▸ **What you have to do**: Return every line of the records that includes the string "phosphohydrolase".

▸ **Input material**:
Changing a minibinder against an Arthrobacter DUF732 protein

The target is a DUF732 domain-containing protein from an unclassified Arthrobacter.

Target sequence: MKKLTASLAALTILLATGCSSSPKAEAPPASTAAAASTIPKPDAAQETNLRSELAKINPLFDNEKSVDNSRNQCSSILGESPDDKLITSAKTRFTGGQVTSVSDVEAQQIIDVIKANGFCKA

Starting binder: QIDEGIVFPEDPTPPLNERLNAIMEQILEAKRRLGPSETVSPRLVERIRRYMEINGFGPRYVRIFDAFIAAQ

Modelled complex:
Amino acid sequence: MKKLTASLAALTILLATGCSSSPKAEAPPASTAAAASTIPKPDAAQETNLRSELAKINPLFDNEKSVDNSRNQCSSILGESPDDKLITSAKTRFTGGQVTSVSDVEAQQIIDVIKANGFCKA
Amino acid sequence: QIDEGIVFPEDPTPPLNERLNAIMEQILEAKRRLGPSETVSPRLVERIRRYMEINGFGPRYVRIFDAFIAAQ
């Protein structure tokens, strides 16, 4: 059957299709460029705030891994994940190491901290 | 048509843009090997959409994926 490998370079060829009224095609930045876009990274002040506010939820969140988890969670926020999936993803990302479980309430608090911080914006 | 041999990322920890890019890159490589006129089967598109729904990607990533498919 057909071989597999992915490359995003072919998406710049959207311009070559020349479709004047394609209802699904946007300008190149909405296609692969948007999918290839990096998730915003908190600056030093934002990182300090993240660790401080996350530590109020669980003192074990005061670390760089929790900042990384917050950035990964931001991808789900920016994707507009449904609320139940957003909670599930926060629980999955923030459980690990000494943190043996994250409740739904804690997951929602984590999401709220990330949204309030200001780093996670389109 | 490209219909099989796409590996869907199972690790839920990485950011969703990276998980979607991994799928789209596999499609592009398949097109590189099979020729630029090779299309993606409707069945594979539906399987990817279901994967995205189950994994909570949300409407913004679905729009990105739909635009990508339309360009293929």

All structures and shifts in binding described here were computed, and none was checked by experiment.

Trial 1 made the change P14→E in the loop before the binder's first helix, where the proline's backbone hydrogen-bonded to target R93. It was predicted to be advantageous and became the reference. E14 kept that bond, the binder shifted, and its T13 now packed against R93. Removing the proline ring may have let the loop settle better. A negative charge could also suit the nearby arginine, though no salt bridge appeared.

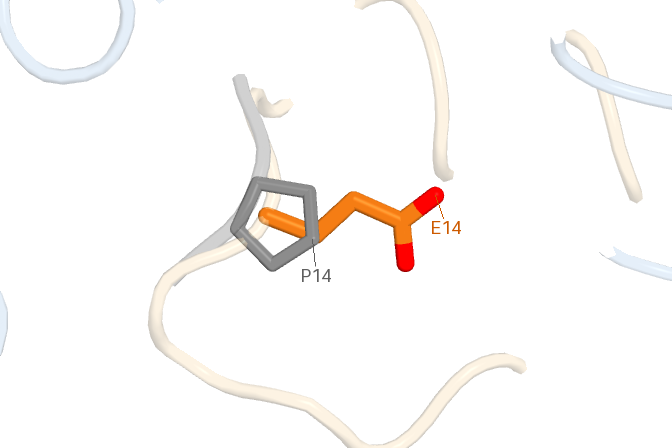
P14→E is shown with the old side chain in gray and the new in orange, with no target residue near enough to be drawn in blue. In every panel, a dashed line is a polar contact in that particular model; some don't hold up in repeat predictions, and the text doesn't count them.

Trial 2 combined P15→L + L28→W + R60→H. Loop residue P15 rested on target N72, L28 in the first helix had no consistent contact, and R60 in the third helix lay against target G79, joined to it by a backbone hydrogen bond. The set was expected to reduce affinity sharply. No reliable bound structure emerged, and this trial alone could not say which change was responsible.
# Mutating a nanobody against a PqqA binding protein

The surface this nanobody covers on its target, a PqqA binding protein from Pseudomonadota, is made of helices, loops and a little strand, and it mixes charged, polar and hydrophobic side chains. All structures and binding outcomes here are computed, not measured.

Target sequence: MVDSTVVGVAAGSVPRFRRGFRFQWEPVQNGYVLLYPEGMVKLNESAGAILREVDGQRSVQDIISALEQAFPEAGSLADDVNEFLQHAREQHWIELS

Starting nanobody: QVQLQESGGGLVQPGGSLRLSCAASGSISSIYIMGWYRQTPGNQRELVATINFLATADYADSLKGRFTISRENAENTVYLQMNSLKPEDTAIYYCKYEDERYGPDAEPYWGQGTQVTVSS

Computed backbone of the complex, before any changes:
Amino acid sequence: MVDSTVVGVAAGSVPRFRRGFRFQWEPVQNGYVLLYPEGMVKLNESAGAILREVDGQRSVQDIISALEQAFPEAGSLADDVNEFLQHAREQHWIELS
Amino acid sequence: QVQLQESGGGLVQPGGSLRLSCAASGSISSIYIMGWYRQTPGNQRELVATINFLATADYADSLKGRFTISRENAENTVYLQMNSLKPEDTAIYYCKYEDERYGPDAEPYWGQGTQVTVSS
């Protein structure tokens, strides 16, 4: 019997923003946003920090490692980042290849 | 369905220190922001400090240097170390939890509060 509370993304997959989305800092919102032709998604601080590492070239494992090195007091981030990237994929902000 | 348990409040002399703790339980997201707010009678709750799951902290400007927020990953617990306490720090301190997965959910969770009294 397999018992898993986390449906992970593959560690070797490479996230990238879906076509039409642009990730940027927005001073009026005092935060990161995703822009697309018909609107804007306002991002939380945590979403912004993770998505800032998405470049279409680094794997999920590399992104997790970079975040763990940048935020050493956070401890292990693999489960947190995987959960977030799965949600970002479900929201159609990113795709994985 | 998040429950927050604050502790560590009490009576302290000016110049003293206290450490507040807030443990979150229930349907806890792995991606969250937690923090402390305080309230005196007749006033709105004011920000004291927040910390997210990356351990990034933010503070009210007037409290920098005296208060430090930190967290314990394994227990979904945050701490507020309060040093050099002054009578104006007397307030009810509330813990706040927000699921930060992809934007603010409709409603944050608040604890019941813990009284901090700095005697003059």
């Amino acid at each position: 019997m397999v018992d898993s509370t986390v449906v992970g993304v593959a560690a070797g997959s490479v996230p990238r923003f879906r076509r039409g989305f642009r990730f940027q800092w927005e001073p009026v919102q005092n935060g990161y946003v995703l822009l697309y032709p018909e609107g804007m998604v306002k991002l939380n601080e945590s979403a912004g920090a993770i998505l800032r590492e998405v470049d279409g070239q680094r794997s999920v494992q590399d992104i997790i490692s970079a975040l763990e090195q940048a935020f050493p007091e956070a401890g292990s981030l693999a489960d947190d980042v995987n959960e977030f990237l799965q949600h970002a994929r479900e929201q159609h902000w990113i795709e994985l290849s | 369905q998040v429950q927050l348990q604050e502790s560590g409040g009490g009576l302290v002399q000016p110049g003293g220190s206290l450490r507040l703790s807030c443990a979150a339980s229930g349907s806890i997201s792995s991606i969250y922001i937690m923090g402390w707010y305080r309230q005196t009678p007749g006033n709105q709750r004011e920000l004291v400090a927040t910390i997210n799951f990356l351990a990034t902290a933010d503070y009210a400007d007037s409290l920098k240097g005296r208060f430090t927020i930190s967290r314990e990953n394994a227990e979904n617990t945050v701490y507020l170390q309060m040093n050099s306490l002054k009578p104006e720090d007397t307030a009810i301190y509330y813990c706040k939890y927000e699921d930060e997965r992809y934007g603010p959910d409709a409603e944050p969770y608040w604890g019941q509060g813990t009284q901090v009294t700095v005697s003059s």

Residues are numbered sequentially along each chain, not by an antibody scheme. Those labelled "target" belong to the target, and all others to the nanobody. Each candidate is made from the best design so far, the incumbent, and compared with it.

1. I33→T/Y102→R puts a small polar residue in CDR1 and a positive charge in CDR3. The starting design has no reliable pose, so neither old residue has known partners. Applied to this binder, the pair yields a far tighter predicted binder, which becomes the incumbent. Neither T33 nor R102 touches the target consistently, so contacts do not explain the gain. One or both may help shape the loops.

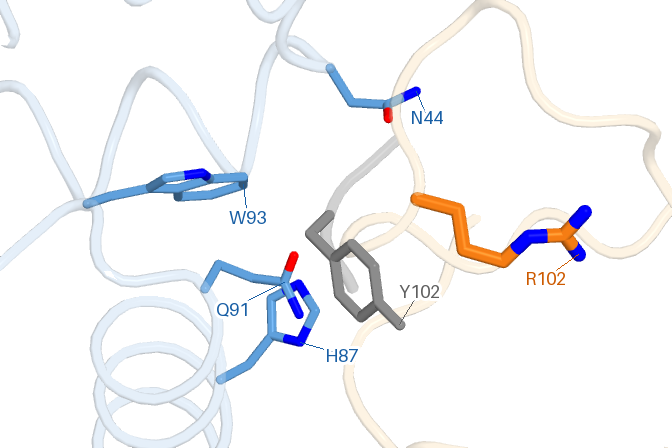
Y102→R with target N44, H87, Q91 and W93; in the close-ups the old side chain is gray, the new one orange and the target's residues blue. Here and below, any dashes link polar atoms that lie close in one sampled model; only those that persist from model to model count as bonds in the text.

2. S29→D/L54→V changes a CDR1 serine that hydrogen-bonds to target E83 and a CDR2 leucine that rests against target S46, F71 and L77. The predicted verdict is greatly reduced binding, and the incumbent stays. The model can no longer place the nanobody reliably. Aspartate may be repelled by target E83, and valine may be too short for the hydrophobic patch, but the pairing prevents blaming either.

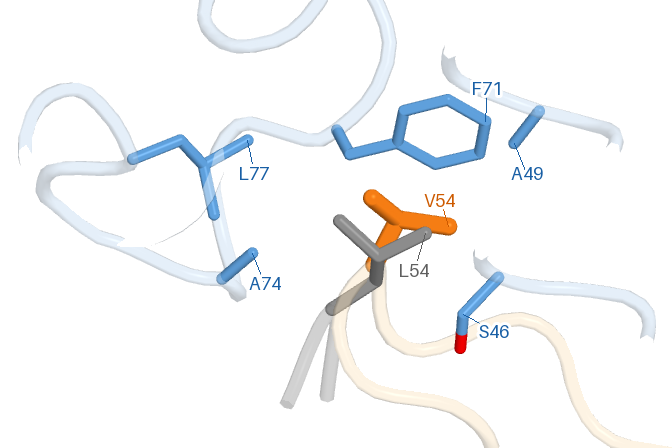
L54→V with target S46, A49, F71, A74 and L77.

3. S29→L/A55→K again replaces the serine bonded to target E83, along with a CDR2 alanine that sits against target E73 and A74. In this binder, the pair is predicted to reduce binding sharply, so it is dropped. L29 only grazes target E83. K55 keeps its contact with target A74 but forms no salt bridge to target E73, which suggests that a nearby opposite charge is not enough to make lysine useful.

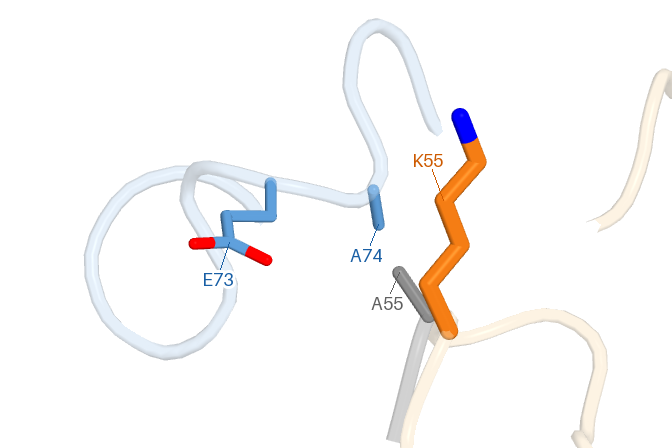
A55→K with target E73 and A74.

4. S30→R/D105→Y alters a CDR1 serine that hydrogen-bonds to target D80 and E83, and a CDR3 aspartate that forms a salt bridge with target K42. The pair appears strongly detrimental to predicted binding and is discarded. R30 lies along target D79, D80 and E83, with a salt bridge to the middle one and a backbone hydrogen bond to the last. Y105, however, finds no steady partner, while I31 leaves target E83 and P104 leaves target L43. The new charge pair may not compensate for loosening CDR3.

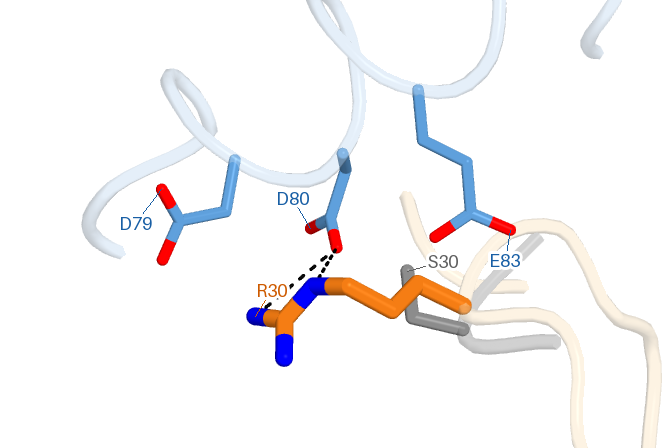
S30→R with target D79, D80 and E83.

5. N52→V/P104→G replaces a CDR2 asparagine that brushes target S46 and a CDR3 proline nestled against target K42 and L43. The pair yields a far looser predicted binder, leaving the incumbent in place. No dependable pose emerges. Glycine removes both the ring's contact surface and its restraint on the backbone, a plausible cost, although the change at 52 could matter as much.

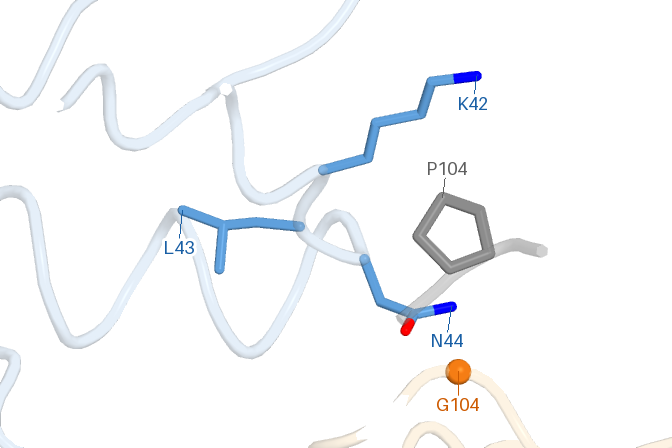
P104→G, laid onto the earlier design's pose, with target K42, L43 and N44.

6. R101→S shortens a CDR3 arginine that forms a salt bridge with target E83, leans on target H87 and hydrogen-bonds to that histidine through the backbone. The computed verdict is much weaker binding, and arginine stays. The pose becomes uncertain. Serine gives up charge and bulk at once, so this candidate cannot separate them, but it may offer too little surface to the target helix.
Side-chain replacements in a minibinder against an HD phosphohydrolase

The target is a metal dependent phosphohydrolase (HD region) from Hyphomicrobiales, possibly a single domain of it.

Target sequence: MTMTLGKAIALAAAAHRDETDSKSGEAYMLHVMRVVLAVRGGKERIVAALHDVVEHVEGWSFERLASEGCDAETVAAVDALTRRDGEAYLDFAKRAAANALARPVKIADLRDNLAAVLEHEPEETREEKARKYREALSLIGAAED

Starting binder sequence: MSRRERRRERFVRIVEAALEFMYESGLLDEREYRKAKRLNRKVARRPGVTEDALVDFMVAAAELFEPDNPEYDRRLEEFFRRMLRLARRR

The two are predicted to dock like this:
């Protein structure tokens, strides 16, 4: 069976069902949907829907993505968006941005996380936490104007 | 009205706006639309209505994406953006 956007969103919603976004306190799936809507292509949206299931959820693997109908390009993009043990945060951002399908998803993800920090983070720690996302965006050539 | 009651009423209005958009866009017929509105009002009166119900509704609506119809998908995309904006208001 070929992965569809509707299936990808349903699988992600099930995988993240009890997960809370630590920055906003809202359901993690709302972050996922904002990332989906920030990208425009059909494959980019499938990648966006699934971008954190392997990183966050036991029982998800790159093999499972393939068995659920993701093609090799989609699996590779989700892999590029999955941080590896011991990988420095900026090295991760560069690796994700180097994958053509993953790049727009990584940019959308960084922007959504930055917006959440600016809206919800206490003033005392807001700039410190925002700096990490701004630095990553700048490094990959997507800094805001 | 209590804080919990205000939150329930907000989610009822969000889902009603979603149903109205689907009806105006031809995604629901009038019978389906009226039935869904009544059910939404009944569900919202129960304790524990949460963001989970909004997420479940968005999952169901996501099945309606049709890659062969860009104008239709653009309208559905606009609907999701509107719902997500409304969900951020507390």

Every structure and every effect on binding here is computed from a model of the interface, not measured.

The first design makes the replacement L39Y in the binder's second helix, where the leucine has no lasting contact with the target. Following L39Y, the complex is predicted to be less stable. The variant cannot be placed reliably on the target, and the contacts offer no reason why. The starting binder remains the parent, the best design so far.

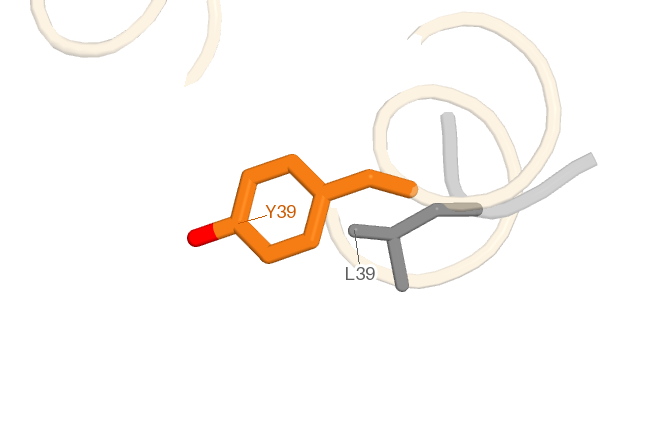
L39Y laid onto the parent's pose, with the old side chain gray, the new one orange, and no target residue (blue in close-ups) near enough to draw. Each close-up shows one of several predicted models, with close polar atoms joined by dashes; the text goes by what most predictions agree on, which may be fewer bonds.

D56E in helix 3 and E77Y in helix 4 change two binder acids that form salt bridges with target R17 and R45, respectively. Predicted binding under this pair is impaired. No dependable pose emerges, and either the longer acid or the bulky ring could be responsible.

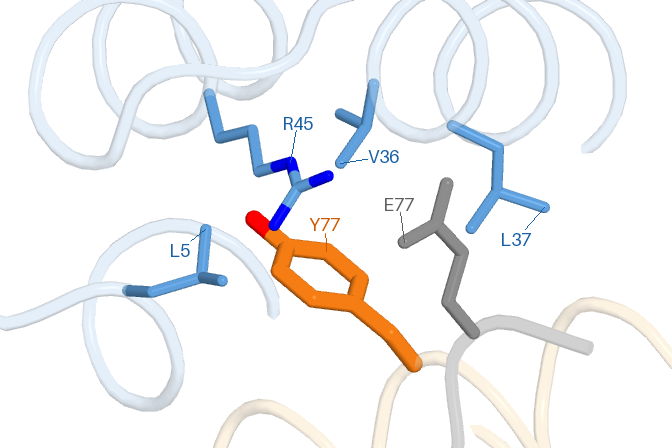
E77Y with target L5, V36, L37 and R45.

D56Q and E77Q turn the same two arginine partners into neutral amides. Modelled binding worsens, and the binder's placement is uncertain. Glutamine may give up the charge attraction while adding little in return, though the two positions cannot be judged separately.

▸ **Answer box**:
Side-chain replacements in a minibinder against an HD phosphohydrolase
The target is a metal dependent phosphohydrolase (HD region) from Hyphomicrobiales, possibly a single domain of it.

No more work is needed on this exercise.